__EXERCISE DIRECTIONS__. The line containing "This is the" marks the end: restate word for word every line from the first line of the entries below through that one.

--- DATA RECORDS Enclosed Below ---

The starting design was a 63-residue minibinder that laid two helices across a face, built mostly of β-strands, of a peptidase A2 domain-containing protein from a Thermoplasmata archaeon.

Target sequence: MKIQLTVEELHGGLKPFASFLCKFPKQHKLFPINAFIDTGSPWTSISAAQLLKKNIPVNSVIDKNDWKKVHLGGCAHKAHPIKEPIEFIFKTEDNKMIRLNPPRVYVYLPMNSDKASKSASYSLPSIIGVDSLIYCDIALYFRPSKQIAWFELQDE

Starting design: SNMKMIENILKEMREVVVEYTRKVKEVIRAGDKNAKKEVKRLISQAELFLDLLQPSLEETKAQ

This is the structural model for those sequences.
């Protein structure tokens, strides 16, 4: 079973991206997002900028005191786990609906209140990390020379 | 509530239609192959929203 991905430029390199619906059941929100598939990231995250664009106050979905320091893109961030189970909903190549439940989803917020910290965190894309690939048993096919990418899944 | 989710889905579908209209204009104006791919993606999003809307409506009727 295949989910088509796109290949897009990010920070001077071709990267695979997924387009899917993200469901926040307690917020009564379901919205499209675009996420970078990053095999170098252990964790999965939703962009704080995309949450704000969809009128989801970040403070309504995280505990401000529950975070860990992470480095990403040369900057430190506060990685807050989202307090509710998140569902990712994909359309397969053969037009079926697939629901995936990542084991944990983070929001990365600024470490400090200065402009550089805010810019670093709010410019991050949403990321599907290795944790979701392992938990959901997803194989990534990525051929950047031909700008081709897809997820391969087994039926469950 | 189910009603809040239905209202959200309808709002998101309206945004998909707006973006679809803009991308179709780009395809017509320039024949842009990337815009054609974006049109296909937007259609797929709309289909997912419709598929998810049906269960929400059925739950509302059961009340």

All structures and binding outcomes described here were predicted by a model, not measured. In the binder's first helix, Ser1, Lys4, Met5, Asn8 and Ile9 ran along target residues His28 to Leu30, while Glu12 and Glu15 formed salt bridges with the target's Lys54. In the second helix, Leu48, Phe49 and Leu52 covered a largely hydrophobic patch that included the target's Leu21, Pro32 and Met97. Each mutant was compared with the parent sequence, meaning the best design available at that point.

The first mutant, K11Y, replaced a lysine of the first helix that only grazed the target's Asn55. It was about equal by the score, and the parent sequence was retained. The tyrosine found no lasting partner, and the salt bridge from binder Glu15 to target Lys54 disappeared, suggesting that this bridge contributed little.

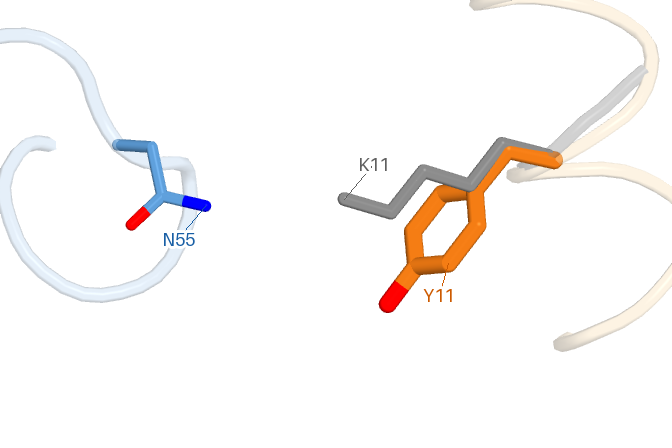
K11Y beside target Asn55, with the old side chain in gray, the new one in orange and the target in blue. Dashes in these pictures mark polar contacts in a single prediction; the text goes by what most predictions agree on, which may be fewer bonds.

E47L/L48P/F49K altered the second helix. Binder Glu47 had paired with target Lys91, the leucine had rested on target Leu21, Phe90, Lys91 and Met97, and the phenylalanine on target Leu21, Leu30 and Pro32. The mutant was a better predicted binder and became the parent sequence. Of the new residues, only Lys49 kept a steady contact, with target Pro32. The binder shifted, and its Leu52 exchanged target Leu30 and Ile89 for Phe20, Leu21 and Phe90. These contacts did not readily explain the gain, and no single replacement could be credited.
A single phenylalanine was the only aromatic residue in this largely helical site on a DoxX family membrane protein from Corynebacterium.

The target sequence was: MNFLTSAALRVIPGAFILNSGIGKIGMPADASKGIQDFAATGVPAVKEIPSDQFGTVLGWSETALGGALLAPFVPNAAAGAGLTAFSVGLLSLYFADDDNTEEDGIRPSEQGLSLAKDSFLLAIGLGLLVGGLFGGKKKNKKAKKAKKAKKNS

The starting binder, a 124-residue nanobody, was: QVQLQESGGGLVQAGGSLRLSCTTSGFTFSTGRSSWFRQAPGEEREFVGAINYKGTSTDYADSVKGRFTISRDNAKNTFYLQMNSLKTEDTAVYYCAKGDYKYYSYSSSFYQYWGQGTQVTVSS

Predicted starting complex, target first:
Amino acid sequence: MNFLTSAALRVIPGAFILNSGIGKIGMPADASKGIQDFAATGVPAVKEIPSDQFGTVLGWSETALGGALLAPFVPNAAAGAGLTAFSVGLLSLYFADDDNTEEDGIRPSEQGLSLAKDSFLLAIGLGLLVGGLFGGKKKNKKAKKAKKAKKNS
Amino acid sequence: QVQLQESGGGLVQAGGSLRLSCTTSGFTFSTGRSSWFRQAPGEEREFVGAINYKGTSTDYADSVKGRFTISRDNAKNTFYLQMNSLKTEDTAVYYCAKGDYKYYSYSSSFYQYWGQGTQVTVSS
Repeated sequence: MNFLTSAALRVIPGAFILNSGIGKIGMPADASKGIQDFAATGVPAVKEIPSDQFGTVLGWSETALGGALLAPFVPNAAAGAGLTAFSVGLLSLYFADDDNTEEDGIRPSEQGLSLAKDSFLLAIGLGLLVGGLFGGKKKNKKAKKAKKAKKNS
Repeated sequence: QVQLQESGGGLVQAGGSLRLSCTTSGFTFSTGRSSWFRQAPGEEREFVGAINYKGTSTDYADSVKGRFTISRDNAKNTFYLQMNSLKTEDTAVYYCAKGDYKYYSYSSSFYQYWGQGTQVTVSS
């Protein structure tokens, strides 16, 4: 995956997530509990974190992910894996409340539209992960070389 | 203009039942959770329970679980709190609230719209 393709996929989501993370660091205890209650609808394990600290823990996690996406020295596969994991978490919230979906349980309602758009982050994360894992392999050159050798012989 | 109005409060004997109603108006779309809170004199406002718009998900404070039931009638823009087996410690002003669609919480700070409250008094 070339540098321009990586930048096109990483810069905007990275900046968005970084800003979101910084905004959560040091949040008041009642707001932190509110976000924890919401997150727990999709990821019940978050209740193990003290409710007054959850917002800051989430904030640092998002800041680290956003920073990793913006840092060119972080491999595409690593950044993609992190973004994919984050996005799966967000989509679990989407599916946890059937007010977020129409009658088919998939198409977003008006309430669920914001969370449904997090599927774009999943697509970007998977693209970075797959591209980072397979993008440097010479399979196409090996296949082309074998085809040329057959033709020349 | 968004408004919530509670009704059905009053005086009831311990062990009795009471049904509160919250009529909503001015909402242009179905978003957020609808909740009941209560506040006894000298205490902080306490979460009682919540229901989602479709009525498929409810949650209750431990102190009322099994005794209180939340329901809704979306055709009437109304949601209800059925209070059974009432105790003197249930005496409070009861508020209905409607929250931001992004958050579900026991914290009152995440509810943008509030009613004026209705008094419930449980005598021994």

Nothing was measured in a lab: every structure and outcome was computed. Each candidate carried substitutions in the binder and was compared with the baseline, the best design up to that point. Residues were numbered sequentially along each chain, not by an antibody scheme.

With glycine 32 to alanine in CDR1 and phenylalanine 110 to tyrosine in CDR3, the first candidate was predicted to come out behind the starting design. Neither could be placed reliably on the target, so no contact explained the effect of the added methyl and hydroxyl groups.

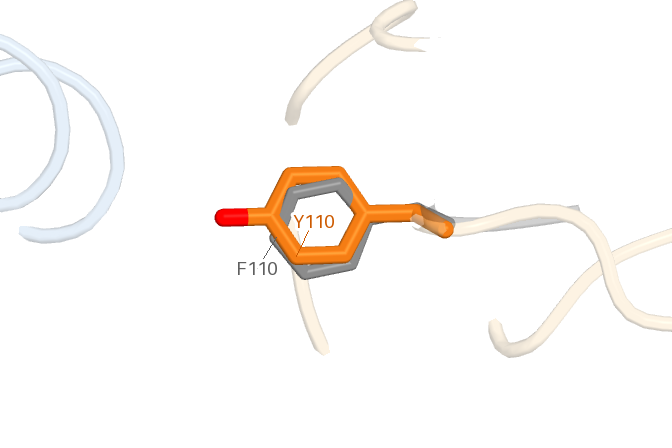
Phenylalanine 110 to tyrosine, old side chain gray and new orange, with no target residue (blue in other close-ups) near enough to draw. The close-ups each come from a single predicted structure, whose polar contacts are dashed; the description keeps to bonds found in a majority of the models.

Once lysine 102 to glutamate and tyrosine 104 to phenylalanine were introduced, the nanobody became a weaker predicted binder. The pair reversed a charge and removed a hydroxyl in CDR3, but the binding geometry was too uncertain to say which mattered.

--- End of Enclosed DATA RECORDS ---

__THE ANSWER__.
The starting design was a 63-residue minibinder that laid two helices across a face, built mostly of β-strands, of a peptidase A2 domain-containing protein from a Thermoplasmata archaeon.

Target sequence: MKIQLTVEELHGGLKPFASFLCKFPKQHKLFPINAFIDTGSPWTSISAAQLLKKNIPVNSVIDKNDWKKVHLGGCAHKAHPIKEPIEFIFKTEDNKMIRLNPPRVYVYLPMNSDKASKSASYSLPSIIGVDSLIYCDIALYFRPSKQIAWFELQDE

Starting design: SNMKMIENILKEMREVVVEYTRKVKEVIRAGDKNAKKEVKRLISQAELFLDLLQPSLEETKAQ

This is the structural model for those sequences.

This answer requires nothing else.